Groundwater occurrence, age, and its contribution to streamflow were investigated in Loch Vale, an alpine catchment in the Colorado Rocky Mountains.  Hydro-geomorphologic mapping, seismic refraction measurements, and porosity estimates indicate that talus slopes are the primary groundwater reservoir, with a storage capacity of 5 to 17 x 10⁶ m³.  Ice stored in permafrost is the second largest groundwater reservoir in Loch Vale, accounting for 2 to 4 x 10⁶ m³ of water.  The estimated storage capacity of bedrock fractures is comparatively small (0.007 to 0.013 x 10⁶ m³).   

Although snowmelt provides the majority of annual water flux from the basin, tracer tests and gaging along a stream transect indicate that groundwater flowing from talus can account for greater than 75% of streamflow at certain times.  Talus springs respond quickly to storms, then slowly recede, reflecting rapid transmittal of water through coarse debris at the talus surface and slower release of water from finer-grained sediments at depth.  CFC and tritium (³H) data permit setting bounds on mean residence times and on the relative contributions of "new" (< 1year old) and "older" (45 -- 50 years old) water under two different simplifying scenarios.  The first scenario assumes piston subsurface flow, and the second assumes water is a mixture of "new" and "older" water.   

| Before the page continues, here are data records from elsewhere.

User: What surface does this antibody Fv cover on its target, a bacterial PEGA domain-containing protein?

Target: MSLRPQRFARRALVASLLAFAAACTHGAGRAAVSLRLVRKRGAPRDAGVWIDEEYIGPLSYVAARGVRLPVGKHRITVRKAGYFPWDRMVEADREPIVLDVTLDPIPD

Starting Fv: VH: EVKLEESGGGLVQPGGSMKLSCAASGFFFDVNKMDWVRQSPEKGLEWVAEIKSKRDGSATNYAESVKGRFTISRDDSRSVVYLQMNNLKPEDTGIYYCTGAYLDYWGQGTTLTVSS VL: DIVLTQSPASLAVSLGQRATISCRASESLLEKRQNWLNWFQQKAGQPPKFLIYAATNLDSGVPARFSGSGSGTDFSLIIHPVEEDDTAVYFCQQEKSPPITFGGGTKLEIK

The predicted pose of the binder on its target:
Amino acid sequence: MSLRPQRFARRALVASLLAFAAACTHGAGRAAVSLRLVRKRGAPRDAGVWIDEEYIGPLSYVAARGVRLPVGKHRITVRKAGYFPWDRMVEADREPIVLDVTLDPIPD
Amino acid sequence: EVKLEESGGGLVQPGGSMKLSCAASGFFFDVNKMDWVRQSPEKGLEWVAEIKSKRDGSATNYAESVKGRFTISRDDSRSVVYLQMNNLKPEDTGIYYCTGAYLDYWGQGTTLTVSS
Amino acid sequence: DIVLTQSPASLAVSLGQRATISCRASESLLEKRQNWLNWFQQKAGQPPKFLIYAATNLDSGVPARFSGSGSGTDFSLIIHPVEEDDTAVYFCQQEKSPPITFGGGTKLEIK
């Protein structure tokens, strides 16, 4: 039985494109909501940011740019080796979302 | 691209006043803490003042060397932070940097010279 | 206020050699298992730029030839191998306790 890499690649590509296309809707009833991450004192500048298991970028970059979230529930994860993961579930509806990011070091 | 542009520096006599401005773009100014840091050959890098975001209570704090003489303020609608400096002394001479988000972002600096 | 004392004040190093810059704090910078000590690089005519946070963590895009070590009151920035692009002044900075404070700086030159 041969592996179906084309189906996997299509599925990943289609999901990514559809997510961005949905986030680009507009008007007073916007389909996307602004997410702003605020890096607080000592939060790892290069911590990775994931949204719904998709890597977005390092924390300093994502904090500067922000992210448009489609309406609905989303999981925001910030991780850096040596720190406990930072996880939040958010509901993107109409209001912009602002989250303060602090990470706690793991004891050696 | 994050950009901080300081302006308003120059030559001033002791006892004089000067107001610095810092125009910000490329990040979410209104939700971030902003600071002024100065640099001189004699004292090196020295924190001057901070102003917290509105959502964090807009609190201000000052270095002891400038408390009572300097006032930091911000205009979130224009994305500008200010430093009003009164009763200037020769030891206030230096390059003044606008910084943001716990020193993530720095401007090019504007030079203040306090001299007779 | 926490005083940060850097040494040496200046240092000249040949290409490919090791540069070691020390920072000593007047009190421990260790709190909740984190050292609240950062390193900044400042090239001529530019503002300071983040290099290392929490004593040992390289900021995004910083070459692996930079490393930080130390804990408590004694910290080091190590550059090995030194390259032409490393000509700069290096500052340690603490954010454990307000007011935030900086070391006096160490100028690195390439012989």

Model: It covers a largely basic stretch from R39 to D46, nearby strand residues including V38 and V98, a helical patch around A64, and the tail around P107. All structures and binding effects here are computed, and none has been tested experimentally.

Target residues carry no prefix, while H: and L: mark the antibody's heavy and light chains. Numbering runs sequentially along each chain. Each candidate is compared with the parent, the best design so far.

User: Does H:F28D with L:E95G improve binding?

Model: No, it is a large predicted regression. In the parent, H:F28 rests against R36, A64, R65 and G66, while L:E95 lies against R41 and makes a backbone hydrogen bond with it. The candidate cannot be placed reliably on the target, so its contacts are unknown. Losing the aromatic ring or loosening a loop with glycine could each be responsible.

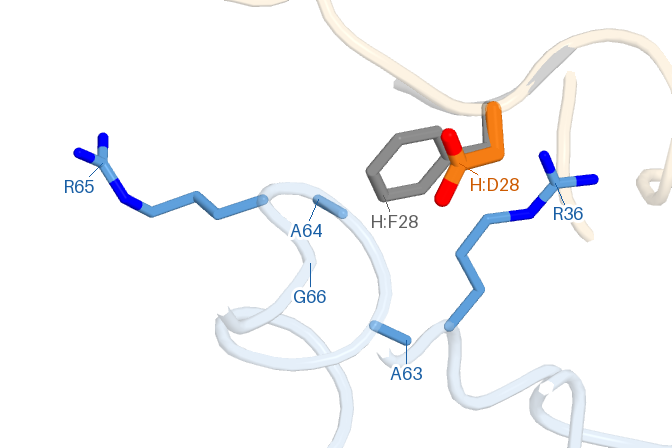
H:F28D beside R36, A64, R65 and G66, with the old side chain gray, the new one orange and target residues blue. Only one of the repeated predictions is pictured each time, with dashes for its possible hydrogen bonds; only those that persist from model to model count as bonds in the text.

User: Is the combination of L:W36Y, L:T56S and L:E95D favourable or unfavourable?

CFC samples collected from two springs in Loch Vale during August 2003 had piston-flow model ages of 17 to 22 years, based on CFC-12 and CFC-113 results.  Under the old water -- new water mixture scenario, 55 to 65% of the water was "new".  Monthly samples collected from one of the springs and a nearby creek had ³H concentrations ranging from 9.6 (near current precipitation values) to 17.1 TU.  Minimum values occurred during snowmelt and peak values occurred during winter baseflow; this pattern indicates a large new water influence during snowmelt, with a noticeable component of older water during winter.  Piston-flow model ³H ages are poorly constrained due to potentially large variations in input values; estimates range from 0 to 30 years.  Mixture-model ³H ages are even more uncertain; results do indicate that most water is modern, but there is an "older" water component.   

These results indicate surprisingly large contributions from old water in Loch Vale surface and groundwaters at certain times of the year.